People have often made the mistake of underestimating Krystal Matthews.
Born with cerebral palsy, Krystal and her family saw no limits for her. But others did.
In high school, a teacher urged Krystal, who uses a wheelchair, not to take part in a childcare activity because she ‘would never become a mother’.
In the workplace, with a degree in Social Work under her belt, Krystal found employers reluctant to take her on.
“I’ve had to deal with a lot of people who had preconceived notions of who I was and what I was capable of, purely on the basis that I was in a wheelchair,” Krystal says.
“In 2010, I went for an interview for my dream job. And as I rolled into the door for the interview, I was told 5 different reasons why they weren’t going to employ me. And none of those things was based on my experience or my qualifications. It was really disheartening.”
But Krystal hasn’t let other people’s low expectations slow her down.
With support from the National Disability Insurance Scheme (NDIS), both at work and at home, Krystal is thriving in her chosen profession while balancing the demands of full-time work, parenting, and having a disability.
After a decade working as a social worker with Housing SA, Krystal, 37, recently moved into the leadership role of South Australia State Manager for not-for-profit Specialist Disability Accommodation (SDA) provider, DEC Housing (DEC).
“I've had a lot of experience in public housing, and I've seen the housing gaps that are out there. I also have my own lived experience. This means I understand the issues that impact people with disabilities in the housing market and what they need,” Krystal says.
Krystal says DEC is dedicated to helping people with disability (and others facing insecure housing) to live in custom-built accommodation that empowers independence.
“I'm really excited to be the State Manager of this housing organisation. It’s a non-profit organisation that is closely aligned with my personal belief that participants should have more control and input into their housing,” she says.
“We talk a lot within the NDIS system about choice and control, but from a practical perspective, that’s not what we see in the housing market.
“What we often see is a one-size-fits-all concept and then a participant is living in the property. But it's not necessarily facilitating their level of independence or their own specific disability requirements.
“With the DEC Housing model, it provides participants with the opportunity to operate within a housing market in the same way that non-disabled people do.
“So, they get the choice to pick the area or region where they live, and to work with architects in designing the layout of the property that will meet their needs and maximise their independence.
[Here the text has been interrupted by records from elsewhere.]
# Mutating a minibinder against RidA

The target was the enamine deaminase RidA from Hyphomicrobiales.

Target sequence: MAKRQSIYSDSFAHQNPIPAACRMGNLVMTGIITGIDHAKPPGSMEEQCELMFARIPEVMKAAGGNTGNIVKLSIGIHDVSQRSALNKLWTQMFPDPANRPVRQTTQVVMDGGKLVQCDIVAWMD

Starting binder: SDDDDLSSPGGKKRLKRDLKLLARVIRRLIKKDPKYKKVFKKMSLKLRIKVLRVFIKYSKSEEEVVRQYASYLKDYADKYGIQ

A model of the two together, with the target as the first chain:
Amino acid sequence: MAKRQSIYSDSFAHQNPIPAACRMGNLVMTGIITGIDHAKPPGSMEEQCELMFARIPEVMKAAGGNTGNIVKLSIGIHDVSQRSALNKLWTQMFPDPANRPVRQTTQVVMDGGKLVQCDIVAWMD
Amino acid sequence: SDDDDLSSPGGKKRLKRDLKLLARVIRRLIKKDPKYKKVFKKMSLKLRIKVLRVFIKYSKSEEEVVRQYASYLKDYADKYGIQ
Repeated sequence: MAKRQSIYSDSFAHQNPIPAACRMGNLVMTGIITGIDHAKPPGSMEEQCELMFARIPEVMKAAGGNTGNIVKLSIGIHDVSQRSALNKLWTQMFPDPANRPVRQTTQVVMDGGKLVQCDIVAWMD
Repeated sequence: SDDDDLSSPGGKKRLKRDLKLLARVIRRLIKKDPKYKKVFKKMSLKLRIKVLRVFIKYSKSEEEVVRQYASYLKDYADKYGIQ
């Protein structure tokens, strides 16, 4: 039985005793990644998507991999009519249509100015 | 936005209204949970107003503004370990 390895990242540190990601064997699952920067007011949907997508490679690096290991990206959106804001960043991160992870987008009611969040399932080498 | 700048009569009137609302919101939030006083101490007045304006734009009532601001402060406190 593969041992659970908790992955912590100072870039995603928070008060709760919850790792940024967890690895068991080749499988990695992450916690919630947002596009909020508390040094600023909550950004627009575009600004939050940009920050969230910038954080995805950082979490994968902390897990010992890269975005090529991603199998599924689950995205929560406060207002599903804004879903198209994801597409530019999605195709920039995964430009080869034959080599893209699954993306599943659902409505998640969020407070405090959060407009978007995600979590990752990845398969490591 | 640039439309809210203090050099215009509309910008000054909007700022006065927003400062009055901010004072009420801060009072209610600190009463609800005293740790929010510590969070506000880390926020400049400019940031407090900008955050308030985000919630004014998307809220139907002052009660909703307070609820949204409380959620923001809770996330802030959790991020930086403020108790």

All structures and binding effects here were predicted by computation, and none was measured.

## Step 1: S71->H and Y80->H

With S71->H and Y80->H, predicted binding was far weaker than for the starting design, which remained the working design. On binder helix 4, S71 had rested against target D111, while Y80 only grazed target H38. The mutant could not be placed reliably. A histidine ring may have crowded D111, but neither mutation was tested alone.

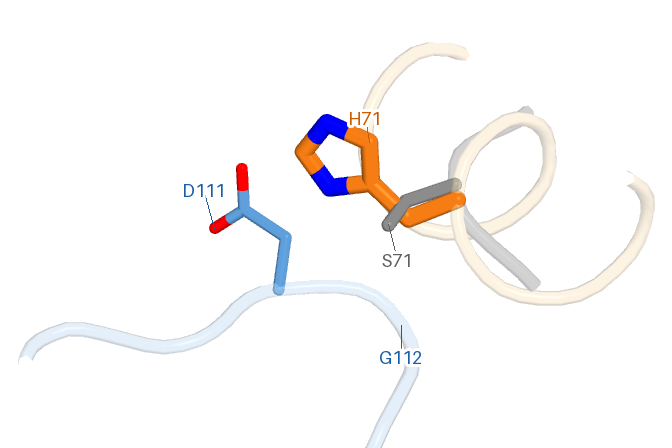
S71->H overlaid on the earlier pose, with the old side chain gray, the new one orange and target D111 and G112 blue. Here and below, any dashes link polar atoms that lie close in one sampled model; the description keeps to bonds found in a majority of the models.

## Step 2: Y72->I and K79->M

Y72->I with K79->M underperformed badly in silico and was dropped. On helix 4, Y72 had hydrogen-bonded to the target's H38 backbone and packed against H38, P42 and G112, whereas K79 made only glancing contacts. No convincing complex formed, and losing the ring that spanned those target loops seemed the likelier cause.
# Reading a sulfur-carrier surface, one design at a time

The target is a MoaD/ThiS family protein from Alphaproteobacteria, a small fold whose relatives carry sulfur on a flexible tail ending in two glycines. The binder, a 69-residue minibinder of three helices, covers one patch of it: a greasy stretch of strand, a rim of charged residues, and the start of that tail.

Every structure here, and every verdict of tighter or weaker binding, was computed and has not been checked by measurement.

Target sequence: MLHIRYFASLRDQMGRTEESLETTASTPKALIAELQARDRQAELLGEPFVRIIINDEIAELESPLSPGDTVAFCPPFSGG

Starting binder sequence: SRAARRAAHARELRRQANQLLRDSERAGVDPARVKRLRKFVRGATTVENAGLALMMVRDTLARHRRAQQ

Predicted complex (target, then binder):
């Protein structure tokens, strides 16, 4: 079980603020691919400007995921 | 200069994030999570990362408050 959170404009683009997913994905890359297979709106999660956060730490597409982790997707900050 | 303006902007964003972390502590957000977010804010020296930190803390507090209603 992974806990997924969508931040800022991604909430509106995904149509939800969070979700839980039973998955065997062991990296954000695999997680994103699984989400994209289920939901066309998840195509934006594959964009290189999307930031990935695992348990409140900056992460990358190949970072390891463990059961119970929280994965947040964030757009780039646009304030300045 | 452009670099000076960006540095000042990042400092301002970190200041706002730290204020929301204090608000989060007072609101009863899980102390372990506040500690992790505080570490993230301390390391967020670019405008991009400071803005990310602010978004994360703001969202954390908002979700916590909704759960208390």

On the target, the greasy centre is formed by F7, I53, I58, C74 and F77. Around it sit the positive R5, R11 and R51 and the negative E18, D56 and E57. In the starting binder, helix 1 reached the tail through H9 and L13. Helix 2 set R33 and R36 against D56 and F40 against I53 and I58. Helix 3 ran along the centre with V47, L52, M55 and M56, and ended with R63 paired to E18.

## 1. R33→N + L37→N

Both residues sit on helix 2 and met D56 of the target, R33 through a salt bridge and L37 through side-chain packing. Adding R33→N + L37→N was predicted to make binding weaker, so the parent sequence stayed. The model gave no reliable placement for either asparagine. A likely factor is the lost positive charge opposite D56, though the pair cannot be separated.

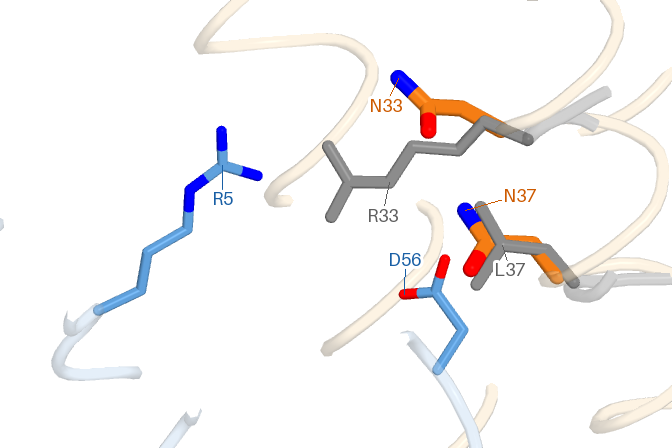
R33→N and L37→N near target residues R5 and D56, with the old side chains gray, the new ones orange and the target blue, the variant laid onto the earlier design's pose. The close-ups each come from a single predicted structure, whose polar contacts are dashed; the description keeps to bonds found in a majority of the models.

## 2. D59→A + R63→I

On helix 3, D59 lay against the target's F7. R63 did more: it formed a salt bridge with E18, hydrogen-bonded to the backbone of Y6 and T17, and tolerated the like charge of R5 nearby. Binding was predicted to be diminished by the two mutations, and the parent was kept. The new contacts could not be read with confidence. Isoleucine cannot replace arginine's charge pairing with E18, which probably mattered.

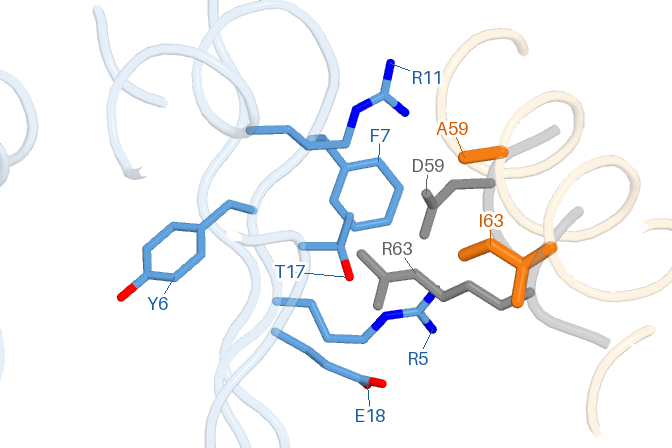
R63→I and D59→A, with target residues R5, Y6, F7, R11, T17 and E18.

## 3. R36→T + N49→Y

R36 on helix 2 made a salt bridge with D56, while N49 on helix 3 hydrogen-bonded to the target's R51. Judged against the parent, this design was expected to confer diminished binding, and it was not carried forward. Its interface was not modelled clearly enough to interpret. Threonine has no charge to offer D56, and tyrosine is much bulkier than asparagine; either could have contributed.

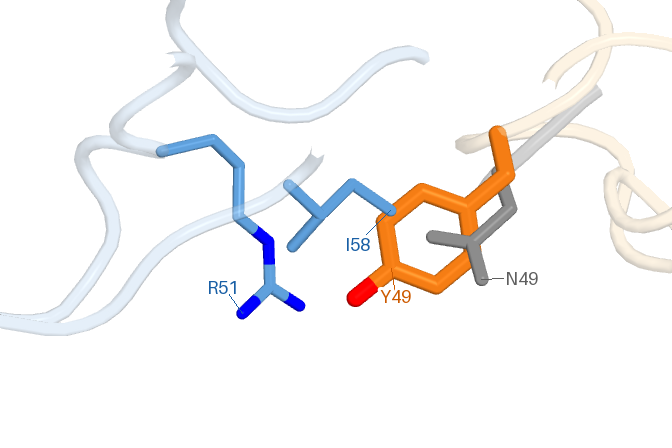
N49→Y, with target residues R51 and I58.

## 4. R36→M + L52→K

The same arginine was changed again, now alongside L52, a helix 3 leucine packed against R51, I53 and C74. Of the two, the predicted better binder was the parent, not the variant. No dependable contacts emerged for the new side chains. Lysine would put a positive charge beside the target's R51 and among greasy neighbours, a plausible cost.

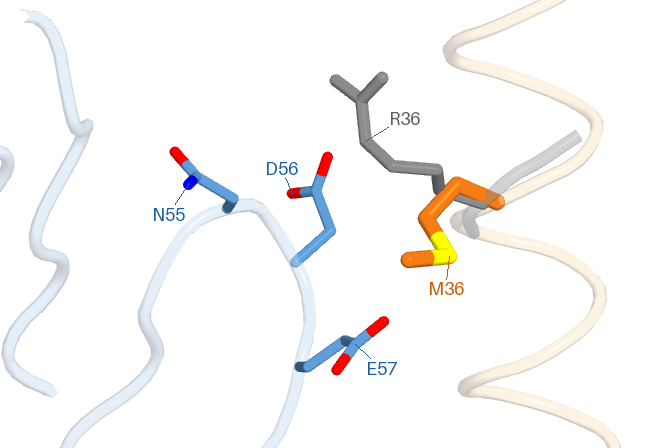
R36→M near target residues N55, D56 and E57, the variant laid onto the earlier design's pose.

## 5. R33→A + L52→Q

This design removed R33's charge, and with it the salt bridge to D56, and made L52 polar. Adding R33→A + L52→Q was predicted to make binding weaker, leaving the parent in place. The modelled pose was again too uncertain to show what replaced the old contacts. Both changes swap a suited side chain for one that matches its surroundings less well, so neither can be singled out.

“The DEC Housing model also allows people to contribute financially to their home if they want to. There’s a home-ownership structure they can be part of if they choose, which is something people with disabilities want to be part of, just like any other person.”
In addition to her new management role, Krystal is also SA Associate Director for national people with disability advocacy body, Physical Disability Australia, and advocates for a more inclusive society.
Krystal works full time and is a busy mum to daughters, 3-year-old Zara and 14-year-old Natalie.
Krystal says she couldn’t manage all her roles without the support of the NDIS.
“I don’t think I would have been able to progress into a leadership role without the support of the NDIS,” she says.
“Sometimes, when you become a mum you feel you have to pick one or the other. And when you have a disability, that can take up a lot of time too.
“I’m a manager of a housing organisation, I’m a mum who has a private life and a social life, and I’m a disabled person. It takes a lot of work, so it would be very hard without that support.”
Krystal’s NDIS plan includes funding for transport to and from work, and physical and occupational therapies, which help keep her healthy. She also has support workers who help her with daily tasks at home to live independently.
“I want to be a role model to my daughters. It’s important they see me working hard and not giving up. Sometimes I’m tired and a bit overwhelmed but I just take it day by day,” she says.